Second, if Defendant was seeking relief under the criminal counterpart to Rule 60, FEDERAL RULE OF CRIMINAL PROCEDURE 35(a), this Rule is limited to corrections within seven days of sentencing for technical or clerical mistakes in a sentence, not alterations in the law. United States v. Blackwell, 81 F.3d 945 (10th Cir. 1996); United States v. Penna, 319 F.3d 509 (9th Cir. 2003). Even under Rule 35(b), the Court's power to modify a sentence expires after one year. United States v. Orozco, 160 F.3d 1309 (11th Cir. 1998).

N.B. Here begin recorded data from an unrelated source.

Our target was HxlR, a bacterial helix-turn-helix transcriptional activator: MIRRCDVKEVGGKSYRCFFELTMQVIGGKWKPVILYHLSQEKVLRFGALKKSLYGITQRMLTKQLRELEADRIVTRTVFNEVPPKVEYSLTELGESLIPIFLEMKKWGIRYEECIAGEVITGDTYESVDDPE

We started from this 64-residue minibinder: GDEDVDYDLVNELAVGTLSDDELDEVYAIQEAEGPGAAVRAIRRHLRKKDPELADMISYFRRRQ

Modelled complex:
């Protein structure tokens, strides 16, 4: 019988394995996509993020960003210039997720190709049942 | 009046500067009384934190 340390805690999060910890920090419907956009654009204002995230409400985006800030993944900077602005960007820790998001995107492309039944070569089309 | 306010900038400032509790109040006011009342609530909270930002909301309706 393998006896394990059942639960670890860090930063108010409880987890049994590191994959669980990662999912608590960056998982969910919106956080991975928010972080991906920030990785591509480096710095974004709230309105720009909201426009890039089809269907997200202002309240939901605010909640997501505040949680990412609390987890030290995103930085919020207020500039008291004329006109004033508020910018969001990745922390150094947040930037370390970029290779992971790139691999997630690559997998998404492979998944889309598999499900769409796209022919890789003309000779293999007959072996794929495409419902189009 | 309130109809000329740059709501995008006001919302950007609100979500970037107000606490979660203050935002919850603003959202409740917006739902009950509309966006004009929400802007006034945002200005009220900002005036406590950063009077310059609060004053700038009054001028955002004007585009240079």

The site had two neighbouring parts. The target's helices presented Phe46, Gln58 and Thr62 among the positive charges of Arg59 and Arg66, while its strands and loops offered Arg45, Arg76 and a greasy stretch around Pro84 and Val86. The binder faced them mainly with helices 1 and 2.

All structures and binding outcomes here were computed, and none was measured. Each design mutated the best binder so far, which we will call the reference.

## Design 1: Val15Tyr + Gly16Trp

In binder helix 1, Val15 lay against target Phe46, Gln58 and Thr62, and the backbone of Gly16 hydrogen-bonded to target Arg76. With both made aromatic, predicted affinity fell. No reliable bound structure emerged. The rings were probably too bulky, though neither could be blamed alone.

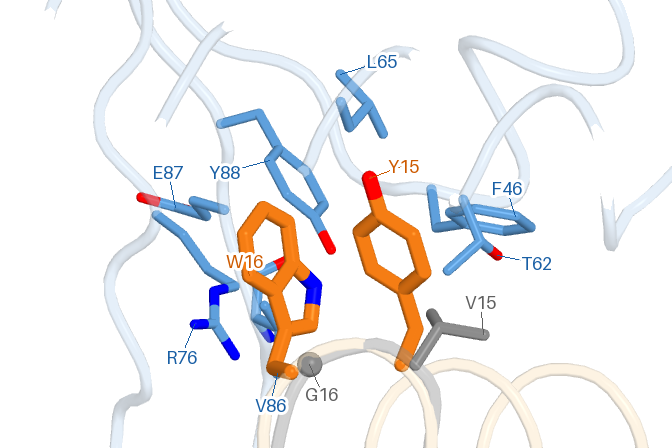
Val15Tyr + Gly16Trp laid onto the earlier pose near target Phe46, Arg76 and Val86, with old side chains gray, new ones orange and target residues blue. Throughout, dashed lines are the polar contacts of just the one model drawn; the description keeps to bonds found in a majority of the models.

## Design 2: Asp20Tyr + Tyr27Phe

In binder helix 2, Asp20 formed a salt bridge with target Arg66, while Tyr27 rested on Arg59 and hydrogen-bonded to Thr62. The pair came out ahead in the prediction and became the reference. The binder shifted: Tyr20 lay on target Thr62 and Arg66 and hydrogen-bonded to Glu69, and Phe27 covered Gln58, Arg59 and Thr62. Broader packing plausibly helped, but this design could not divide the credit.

Finally, if Defendant could leap the substantial procedural hurdle and address the substance of the Blakely decision on which she relies, there is no legal foundation to support her claim of retroactivity. As Defendant correctly notes: "The ruling in Blakely was a logical outgrowth of the Supreme Court's ruling two years ago in an Arizona case that juries, not judges, must find the "aggravating" factors that make a defendant liable for the death penalty." (Motion at 3). Indeed, the same day it handed down Blakely, the Supreme Court held the Arizona case upon which Defendant relies, Arizona v. Ring, 536 U.S. 534 (2002), would not be applied retroactively to cases where Defendant's sentence was already final. Schriro v. Summerlin, 124 S. Ct. 2519 (2004). Moreover, those courts which have confronted this issue have uniformly held that Blakely does not apply retroactively or support habeas corpus. In re Dean, 2004 WL 1534788 (11th Cir. 2004); United States v. Levy, 374 F.3d 1040 (11th Cir. 2004); United States v. Stoltz, 2004 WL 1619131 (D. Minn. 2004); Patterson v. United States, 2004 WL 1615058 (E.D. Mich. 2004); United States v. Lowe, 2004 U.S. Dist. Lexis 15455 (N.D. Ill. 2004); Garcia v. United States, 2004 U.S. Dist. Lexis 14984 (N.D.N.Y. 2004); United States v. Traeger, 2004 U.S. Dist. Lexis 12901 (N.D. Ill. 2004); Burch v. State, 2004 WL 1557822 (Minn.App. 2004); cf. Simpson v. United States, 2004 WL 1636965 (7th Cir. 2004) (issue premature until Supreme Court finds Blakely retroactive); United States v. Raines, 2004 U.S. Dist. Lexis 15052 (W.D. Wisc. 2004) (same).
ORDER
For the above stated reasons, Defendant's Motion Pursuant to Rule 60(b) [doc. #71] is DENIED.